- Release Date: August 14th 2012
- Pages: 305
- Genre: Fantasy/Steampunk
- Publisher: Simon and Schuster Books for Young Readers
Synopsis: Vespa Nyx wants nothing more than to spend the rest of her life cataloging Unnatural creatures in her father’s museum, but as she gets older, the requirement to become a lady and find a husband is looming large. Syrus Reed’s Tinker family has always served and revered the Unnaturals from afar, but when his family is captured to be refinery slaves, he finds that his fate may be bound up with Vespa’s—and with the Unnaturals.As the danger grows, Vespa and Syrus find themselves in a tightening web of deception and intrigue. At stake may be the fate of New London—and the world
I’ve been buzzing about this book since I went to a steampunk event with Tiffany Trent back in April. Naturally, when I saw this book tour on Southern Book Bloggers I couldn’t resist the opportunity to participate.
The Unnaturalist just happens to be the third book I’ve started reading that falls into this genre of part steampunk part magic.

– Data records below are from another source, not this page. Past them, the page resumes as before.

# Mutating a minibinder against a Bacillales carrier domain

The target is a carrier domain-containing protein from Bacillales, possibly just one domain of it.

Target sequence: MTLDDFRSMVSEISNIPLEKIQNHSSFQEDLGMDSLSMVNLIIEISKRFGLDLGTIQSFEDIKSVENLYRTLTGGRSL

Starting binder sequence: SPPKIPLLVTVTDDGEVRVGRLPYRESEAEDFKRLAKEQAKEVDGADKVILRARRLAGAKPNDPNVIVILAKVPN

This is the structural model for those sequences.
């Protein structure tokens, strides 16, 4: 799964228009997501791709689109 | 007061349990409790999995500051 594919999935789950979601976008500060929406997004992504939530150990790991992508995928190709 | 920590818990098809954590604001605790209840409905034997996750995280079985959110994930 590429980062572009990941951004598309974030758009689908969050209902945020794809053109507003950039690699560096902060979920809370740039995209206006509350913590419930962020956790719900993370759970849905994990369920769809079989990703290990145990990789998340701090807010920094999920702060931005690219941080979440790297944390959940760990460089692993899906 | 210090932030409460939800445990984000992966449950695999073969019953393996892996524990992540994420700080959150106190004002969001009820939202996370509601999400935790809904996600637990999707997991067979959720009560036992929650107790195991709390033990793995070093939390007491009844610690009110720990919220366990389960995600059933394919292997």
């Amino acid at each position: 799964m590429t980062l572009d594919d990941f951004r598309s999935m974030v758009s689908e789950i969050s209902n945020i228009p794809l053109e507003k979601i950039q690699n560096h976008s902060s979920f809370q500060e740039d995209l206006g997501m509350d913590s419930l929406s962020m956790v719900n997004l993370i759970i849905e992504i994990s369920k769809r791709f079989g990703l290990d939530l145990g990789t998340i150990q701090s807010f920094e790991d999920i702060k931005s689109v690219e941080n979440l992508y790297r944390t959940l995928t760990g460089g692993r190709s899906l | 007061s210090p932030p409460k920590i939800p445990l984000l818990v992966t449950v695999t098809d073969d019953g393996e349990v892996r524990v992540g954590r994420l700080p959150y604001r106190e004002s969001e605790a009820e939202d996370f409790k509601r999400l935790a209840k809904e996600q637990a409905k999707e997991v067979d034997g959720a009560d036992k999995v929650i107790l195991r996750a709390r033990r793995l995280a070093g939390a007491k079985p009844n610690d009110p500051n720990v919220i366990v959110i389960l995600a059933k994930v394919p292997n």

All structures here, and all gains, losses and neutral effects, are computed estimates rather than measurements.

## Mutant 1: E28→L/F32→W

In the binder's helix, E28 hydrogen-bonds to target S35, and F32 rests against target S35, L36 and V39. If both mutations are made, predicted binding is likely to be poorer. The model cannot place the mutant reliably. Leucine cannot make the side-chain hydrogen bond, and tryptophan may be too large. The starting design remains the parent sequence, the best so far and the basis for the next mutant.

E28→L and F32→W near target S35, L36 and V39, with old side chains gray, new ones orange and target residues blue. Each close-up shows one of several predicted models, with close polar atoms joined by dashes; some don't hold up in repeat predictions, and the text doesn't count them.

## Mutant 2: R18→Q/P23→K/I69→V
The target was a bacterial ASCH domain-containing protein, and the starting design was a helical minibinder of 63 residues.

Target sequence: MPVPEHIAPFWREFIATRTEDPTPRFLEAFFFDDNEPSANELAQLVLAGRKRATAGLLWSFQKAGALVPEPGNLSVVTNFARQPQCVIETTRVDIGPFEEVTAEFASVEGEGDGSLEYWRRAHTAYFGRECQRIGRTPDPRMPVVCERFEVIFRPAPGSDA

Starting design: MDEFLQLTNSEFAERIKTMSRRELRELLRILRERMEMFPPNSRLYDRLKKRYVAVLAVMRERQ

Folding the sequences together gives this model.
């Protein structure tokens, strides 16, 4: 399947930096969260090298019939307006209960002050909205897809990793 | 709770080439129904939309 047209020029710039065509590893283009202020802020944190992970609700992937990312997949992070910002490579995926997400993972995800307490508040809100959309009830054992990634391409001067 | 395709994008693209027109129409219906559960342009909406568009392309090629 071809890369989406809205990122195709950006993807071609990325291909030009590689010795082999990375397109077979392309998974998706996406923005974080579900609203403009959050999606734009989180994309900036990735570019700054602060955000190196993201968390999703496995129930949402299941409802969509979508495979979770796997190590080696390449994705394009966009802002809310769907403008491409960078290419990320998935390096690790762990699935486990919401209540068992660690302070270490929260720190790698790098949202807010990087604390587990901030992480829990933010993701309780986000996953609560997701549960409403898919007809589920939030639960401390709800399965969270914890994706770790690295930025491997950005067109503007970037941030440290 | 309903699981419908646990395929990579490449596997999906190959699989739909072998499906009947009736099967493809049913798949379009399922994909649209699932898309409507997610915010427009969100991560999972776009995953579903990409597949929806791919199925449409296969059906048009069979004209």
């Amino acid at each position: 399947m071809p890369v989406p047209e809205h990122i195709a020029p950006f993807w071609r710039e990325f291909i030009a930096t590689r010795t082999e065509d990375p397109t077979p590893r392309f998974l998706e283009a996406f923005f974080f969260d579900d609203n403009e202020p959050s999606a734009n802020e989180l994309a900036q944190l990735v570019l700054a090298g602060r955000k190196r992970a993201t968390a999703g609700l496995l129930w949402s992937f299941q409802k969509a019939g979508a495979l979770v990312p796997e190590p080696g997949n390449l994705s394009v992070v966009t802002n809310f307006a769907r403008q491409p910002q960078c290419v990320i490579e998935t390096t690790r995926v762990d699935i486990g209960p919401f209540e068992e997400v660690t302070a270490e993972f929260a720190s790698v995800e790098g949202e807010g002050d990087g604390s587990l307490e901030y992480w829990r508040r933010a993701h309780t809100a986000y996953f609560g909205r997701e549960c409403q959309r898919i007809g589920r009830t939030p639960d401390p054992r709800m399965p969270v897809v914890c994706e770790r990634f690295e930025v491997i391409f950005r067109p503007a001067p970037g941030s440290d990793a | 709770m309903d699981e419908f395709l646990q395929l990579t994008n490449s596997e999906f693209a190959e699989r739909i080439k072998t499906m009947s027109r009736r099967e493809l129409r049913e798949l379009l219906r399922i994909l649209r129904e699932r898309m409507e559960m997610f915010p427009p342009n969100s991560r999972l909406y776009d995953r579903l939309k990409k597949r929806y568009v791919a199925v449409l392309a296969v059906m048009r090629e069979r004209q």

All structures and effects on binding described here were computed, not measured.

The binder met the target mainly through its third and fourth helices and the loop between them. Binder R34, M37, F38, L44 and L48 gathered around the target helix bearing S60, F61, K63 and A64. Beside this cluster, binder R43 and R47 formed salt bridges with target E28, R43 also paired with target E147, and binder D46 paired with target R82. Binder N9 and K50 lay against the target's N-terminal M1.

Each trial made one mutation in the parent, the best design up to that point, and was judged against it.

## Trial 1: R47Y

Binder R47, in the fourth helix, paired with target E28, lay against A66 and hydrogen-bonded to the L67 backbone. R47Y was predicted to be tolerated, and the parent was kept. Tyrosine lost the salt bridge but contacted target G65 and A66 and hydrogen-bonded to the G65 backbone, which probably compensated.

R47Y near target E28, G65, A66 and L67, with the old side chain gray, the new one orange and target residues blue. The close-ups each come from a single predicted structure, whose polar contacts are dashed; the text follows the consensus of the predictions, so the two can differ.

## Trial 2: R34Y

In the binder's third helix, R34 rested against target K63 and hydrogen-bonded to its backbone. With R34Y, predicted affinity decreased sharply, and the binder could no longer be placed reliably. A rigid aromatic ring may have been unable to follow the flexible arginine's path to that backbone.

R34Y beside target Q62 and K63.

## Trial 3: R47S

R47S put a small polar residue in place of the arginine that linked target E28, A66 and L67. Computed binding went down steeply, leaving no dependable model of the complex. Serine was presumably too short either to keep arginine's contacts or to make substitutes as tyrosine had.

The other two books being The Iron Thorn by Caitlin Kitteredge and Skylark by Meagan Spooner. In these novels, possessing magic is considered taboo and evil ; science order are upheld and rule the land. Each of these books handles the genre differently and The Unnaturalists takes a more historical alternate universe approach.
The Unnaturalist is the story of Vespa Nyx, whose passion is working in The Museum of Unnatural History, cataloging the unnaturals–magical creatures from the woods beyond the city. Her ultimate goal is to be a pendant, a scientific scholar, but that seems pretty impossible as there hasn’t been a female pendant in 500 years and she has the task of finding a husband in her near future.
And then she meets Syrus Reed, a 13-year-old Tinker, the race of people who live outside the city in railroad cars trying to keep what little magic they can alive. When he comes for her, she learns more about herself and the unnaturals than she ever bargained for.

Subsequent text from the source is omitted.